只見他抬手起勢,姿勢與賈易一樣,醞釀良久,忽地一拳打出,只聽見拳音,未看見拳氣,未有擊缸之聲,卻突然見缸內之水宛如瀑布倒流一般衝向天去,幾個瞬息以後又落回缸內,無半點水花濺落。
這拳技看的賈易目瞪口呆,直驚呼:“爹爹,咱倆練的是同一種拳法嗎,你的拳法怎麽比我練的厲害多了。”
“易兒,只要你勤快一些,他日也會達到這般境界,說起厲害,你大伯通背神拳的造詣可是比你爹我還要高。”賈仁鶴說道。
“你是說賈仁鷺?”
“易兒,你太無禮了,怎敢直呼你大伯大名。”賈仁鶴嗔怪道。
“那大伯如今到什麽境界了。”賈易問。
“這就不清楚了,你大伯遊戲人間,不喜歡被瑣事煩擾,我也好多年沒有見過他了。”賈仁鶴陷入沉思中,有些恍惚。
“對了,爹,你每日都在商鋪勞頓,怎麽今日有閑空來看我練功。”賈易問。
賈仁鶴回過神來,好像是想起了什麽事,:“易兒,我有話問你,你可有教過別人我們家的拳法嗎?”
“沒有啊爹爹,這話從何問起。”賈易不解。
“有隻商隊路過青石鎮,聽那裡人說,在那有個礦場的工頭死了,被人用不知名的劍穿了胸膛,這倒是不打緊,最要緊的是那人死之前還挨了一記通背神拳,這就奇怪了。”賈仁鶴說道。
“天下間只有咱們家會通背神拳麽。”賈易問。
“天脊峰雷家也會,不過雷家家族世代傳習落雷神掌,幾乎是不會花費精力在拳法上的,我們隸屬天脊峰外門,只能主修拳法。”
“不會是大伯在外面收了徒弟吧。”賈易道。
“應當不會,我們家拳法不許外傳,你大伯是知道的,他雖超脫世俗,不喜墨守成規,但也斷不能將拳法輕傳,要不然雷家也會追究到底的。”賈仁鶴道。

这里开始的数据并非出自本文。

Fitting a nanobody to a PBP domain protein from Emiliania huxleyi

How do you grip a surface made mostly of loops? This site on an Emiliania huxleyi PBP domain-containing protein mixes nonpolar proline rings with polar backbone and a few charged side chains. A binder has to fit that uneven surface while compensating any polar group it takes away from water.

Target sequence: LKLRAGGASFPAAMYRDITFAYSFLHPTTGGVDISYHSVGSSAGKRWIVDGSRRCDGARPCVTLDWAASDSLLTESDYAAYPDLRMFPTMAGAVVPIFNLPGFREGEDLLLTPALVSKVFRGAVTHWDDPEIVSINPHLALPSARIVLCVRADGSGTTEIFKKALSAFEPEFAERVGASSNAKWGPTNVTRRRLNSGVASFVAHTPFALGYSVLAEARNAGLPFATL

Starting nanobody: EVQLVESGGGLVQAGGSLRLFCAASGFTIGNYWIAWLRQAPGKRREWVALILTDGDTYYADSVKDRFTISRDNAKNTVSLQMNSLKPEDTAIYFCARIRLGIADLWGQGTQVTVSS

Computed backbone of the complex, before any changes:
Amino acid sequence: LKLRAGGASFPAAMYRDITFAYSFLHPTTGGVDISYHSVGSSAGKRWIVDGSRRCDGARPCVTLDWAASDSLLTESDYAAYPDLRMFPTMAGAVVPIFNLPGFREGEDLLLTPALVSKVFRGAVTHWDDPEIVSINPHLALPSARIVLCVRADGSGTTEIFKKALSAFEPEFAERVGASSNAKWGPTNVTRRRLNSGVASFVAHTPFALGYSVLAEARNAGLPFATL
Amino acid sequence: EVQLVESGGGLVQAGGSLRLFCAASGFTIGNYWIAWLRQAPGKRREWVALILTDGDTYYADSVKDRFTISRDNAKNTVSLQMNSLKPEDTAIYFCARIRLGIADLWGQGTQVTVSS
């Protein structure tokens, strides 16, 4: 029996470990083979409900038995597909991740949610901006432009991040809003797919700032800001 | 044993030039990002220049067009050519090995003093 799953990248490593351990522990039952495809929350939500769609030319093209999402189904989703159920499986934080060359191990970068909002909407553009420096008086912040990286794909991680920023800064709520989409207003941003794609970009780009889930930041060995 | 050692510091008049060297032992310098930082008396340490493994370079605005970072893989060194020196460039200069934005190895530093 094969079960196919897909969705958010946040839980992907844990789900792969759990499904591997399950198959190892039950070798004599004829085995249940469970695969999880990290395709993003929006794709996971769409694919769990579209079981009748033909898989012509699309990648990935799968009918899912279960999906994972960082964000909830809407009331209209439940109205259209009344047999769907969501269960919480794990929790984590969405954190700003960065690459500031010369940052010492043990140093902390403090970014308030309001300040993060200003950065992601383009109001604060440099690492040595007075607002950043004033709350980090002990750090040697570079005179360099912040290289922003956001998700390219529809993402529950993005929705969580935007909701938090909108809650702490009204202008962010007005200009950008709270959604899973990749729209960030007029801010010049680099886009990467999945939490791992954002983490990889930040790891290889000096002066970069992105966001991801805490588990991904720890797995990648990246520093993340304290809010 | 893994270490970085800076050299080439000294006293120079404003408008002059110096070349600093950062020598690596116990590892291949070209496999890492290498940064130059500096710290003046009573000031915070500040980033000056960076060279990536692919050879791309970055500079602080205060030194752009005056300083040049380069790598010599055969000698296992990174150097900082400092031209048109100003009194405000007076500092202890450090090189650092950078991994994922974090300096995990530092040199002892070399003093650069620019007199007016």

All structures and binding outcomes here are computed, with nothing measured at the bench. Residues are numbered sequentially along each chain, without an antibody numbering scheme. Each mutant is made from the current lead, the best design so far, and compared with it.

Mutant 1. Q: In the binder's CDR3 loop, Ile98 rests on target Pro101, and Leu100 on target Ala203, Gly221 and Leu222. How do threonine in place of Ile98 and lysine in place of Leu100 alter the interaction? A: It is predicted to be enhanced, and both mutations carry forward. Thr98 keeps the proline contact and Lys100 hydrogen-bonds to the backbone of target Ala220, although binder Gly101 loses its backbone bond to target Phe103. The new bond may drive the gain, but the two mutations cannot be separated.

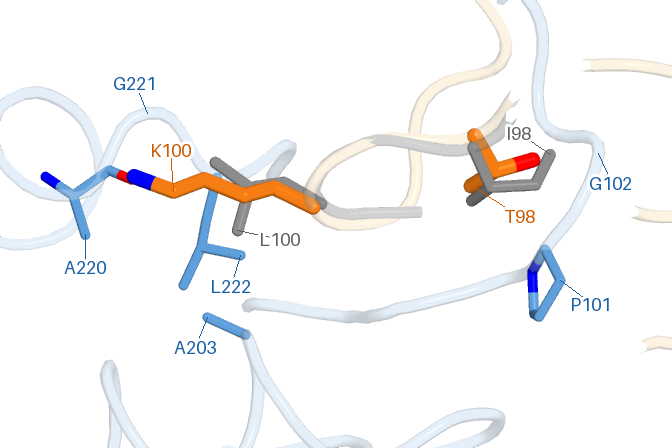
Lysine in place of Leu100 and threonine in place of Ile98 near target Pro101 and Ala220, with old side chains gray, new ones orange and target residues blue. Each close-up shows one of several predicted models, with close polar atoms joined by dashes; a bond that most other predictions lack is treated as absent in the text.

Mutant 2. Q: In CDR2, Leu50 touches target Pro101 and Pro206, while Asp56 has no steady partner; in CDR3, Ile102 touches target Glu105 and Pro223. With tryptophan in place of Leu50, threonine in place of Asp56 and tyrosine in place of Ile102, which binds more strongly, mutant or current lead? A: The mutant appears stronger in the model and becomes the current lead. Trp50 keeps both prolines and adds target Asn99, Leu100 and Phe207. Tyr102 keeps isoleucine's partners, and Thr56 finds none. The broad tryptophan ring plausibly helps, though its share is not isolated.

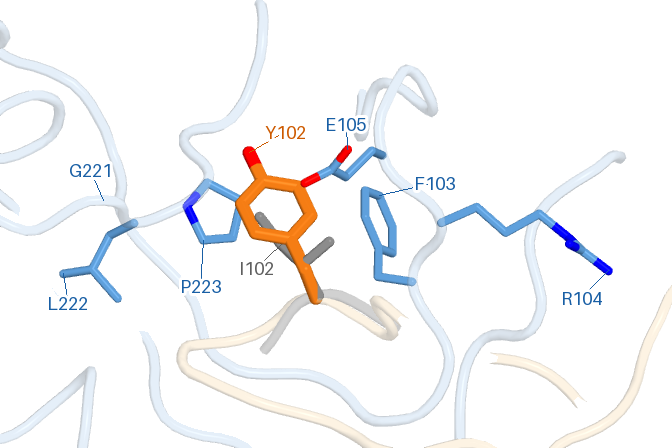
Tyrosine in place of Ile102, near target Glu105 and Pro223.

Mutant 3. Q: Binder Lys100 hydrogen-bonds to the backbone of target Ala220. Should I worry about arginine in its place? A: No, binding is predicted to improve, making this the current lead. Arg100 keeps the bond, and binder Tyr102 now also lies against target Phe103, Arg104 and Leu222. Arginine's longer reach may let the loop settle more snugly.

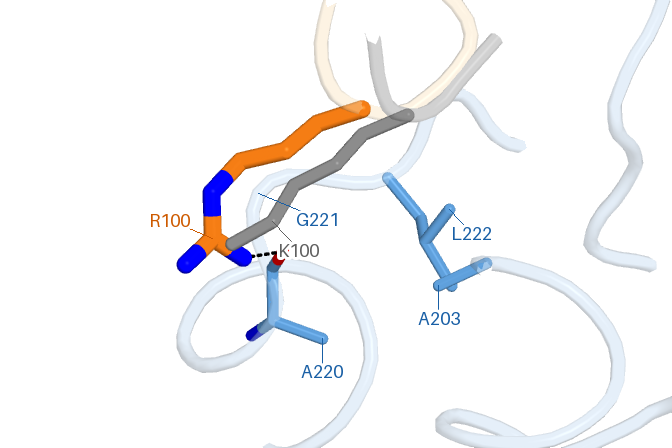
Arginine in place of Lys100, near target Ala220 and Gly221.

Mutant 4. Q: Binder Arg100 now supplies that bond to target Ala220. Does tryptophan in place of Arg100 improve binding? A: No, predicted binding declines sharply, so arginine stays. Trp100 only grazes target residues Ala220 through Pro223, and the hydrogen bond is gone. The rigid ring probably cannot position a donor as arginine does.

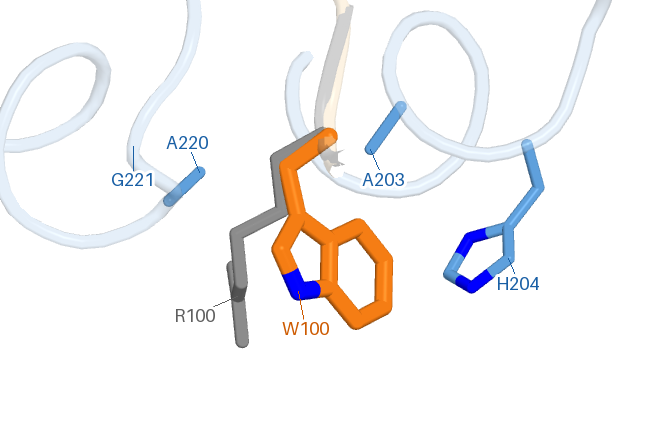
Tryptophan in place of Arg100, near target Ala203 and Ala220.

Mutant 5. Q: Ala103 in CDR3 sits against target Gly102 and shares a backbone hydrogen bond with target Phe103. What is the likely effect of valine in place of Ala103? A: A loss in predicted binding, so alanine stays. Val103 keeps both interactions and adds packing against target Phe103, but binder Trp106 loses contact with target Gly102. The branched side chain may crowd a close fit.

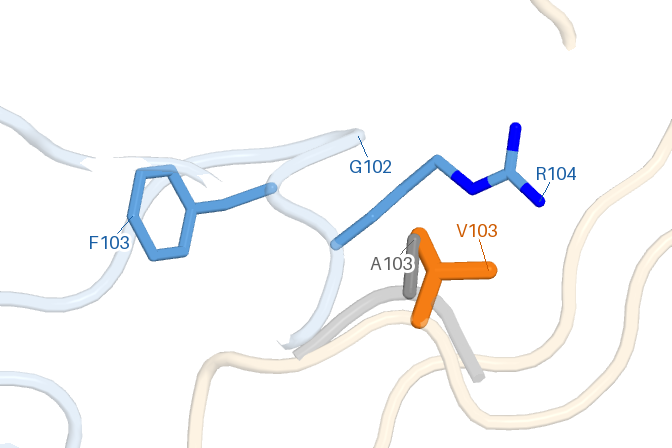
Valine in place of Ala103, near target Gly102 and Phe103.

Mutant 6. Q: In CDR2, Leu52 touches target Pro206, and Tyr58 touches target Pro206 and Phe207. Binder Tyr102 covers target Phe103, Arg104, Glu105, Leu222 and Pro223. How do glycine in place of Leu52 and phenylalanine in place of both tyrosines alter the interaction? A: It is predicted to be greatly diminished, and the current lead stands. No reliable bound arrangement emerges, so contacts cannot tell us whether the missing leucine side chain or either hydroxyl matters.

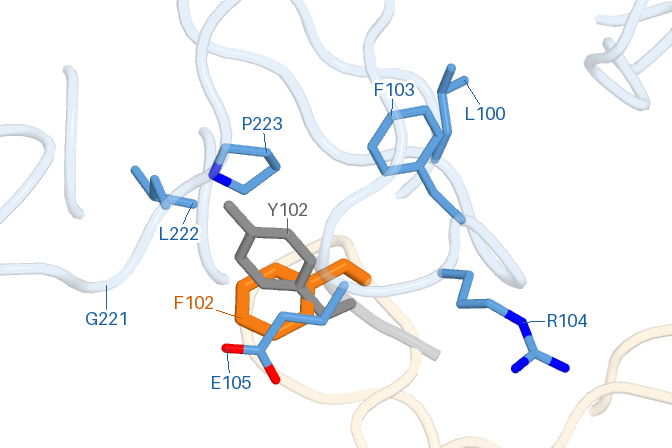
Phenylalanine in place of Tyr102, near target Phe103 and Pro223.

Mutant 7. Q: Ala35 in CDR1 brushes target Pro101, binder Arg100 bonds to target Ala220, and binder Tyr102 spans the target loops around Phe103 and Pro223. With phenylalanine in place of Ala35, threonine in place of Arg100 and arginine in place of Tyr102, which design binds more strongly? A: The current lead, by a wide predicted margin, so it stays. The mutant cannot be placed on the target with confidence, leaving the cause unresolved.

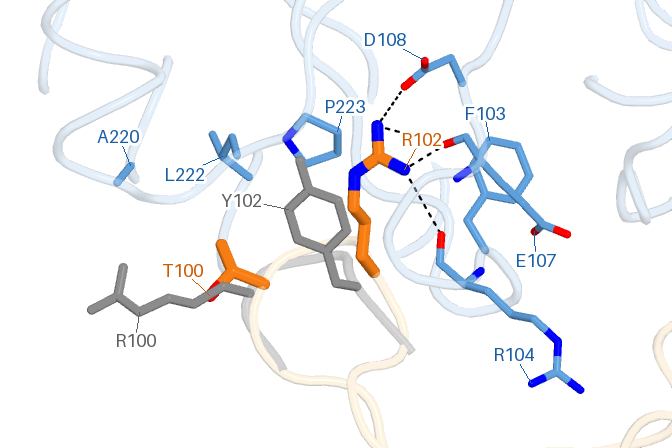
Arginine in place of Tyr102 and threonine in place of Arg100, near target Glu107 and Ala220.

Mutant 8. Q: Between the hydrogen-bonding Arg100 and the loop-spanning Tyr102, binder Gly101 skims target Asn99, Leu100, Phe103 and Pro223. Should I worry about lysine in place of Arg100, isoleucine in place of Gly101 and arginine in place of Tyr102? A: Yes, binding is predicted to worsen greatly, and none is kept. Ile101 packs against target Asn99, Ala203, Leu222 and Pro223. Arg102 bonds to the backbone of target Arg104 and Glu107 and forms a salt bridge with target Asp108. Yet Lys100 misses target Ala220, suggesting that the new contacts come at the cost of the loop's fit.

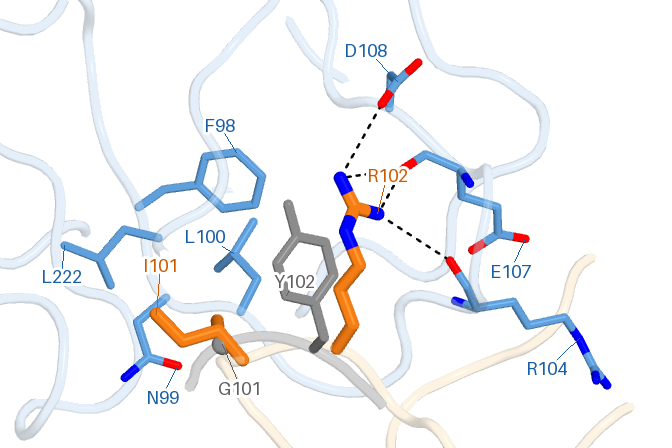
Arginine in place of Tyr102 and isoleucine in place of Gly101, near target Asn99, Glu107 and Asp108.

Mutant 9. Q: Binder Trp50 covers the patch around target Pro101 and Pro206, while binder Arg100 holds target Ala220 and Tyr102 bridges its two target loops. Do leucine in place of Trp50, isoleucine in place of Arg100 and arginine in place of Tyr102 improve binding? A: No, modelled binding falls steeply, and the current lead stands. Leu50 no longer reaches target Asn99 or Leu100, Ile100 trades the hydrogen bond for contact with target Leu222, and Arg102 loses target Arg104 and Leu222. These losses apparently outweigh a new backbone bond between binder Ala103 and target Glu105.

“那可就奇怪了,難道那人還能無師自通不成。”賈易道。
“算了,先不說那些了,易兒,你娘昨晚與我商量,再過兩年你就成人了,說是城東綢緞鋪老張的丫頭對你頗為上心,你娘讓我問你可對人家有意?”賈仁鶴道。
“就是上次來咱家喝酒的老張?跟他一起來的那個女的?那也長的太醜了,還故作斯文,說話輕聲細語文文縐縐,看她第一眼我就腹中作嘔,我最討厭舞文秀墨,賣弄文采的人。”賈易說著,想起了書院中的某人。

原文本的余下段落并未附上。